The implementation of this type of technological applications will allow the conceptualization of soft biomechanical sensors. These solutions have great potential to improve the effectiveness of bioengineering solutions for cardiac or pulmonary pathologies. For example, the lack of ability of the heart to contract or relax properly is known as heart failure, which is often due to changes in the stiffness of the muscle and a weakness in its mechano-electrical response. The devices derived from the proposed project have great potential for integration with biomechanical actuators allowing bidirectional communication between functional biological responses and soft robotics systems. Furthermore, the proposed technology could be used as soft biomechanical sensors to measure kinematic parameters (e.g. joint rotations) during sports or daily activities (especially relevant during rehabilitation periods). 

Computer science and data science

In the area of computer science and data science, Pablo Martínez Olmos, associate professor of Signal Theory and Communications at UC3M, has won a Leonardo 2024 Grant with his project: “THAI: Towards Humble And Discoverable AI”. This project addresses the concern about overconfidence and unreliability in generative Artificial Intelligence (AI). As AI technologies continue to reshape various industries, the project's main motivation lies in mitigating the risks associated with AI's persuasive capabilities, in particular the generation of plausible but unfounded results, known as hallucinations. THAI aims to develop generative AI methods that reduce overconfidence by reducing certainty without solid information. 

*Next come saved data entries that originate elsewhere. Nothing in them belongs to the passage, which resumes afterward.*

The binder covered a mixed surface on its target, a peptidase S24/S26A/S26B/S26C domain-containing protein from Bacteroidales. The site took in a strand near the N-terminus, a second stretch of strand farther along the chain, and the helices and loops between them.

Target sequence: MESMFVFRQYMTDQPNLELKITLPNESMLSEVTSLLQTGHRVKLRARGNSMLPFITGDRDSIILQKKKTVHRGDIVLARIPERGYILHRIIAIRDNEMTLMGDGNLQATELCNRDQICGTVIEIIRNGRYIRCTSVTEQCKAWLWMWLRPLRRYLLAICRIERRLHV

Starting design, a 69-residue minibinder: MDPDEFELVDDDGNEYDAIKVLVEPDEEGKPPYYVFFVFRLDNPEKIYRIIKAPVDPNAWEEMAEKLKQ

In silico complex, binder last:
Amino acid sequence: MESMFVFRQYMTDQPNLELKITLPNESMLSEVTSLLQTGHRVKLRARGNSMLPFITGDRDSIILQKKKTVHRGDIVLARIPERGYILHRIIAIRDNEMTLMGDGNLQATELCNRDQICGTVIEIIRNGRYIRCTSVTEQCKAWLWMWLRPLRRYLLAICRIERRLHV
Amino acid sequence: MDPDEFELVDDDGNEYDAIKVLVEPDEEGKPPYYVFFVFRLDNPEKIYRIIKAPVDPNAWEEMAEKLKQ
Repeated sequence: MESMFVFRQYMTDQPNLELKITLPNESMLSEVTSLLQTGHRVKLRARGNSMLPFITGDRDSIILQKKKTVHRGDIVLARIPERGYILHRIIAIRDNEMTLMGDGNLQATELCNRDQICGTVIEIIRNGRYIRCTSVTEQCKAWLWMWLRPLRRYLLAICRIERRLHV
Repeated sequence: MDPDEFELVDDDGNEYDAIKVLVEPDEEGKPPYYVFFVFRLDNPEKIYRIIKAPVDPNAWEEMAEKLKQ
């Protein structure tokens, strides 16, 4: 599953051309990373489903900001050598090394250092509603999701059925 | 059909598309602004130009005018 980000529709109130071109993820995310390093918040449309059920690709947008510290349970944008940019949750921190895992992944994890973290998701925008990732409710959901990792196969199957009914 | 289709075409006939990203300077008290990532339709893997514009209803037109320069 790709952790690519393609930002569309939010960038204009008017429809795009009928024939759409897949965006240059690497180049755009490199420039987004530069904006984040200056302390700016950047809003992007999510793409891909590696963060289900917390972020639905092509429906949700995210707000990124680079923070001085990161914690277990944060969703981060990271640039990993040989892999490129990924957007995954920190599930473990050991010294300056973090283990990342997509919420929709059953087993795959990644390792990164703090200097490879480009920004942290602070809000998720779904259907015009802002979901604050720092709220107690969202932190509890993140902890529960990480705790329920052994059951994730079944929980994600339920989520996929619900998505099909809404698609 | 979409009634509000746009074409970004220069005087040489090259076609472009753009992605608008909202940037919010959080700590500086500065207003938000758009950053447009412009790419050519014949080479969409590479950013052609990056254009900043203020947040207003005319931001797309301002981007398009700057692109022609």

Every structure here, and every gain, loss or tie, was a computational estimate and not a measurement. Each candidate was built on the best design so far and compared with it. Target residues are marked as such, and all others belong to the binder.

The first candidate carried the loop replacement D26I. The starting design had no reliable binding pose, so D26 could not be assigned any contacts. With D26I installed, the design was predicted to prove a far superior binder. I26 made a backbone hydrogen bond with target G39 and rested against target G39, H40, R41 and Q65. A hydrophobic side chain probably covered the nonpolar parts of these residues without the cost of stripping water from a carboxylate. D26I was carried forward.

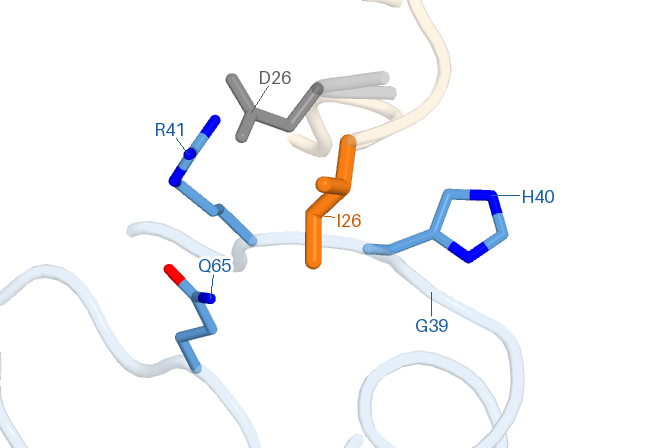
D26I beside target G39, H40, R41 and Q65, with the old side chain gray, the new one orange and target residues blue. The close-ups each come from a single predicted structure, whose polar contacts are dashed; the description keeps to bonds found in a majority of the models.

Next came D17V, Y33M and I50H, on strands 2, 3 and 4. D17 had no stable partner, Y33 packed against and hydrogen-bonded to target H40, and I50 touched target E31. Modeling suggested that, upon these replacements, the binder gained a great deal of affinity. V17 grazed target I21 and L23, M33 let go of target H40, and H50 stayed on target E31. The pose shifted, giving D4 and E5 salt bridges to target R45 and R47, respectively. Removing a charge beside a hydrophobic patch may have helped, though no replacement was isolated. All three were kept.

This initiative is crucial to maintain the credibility of AI technologies and ensure user confidence by distinguishing between reliable and unreliable AI-generated content. In addition, the project aims to improve security by developing robust training methods that reduce the vulnerability of AI systems to attacks, which could take advantage of overconfidence to extract sensitive information or generate harmful content. Finally, the project aims to identify detectable traces in AI-generated content, making it easier to distinguish between real and synthetic results. These goals collectively contribute to the advancement of more discernible, reliable and ethically sound AI technologies, addressing foundational challenges of generative AI and paving the way for more responsible applications.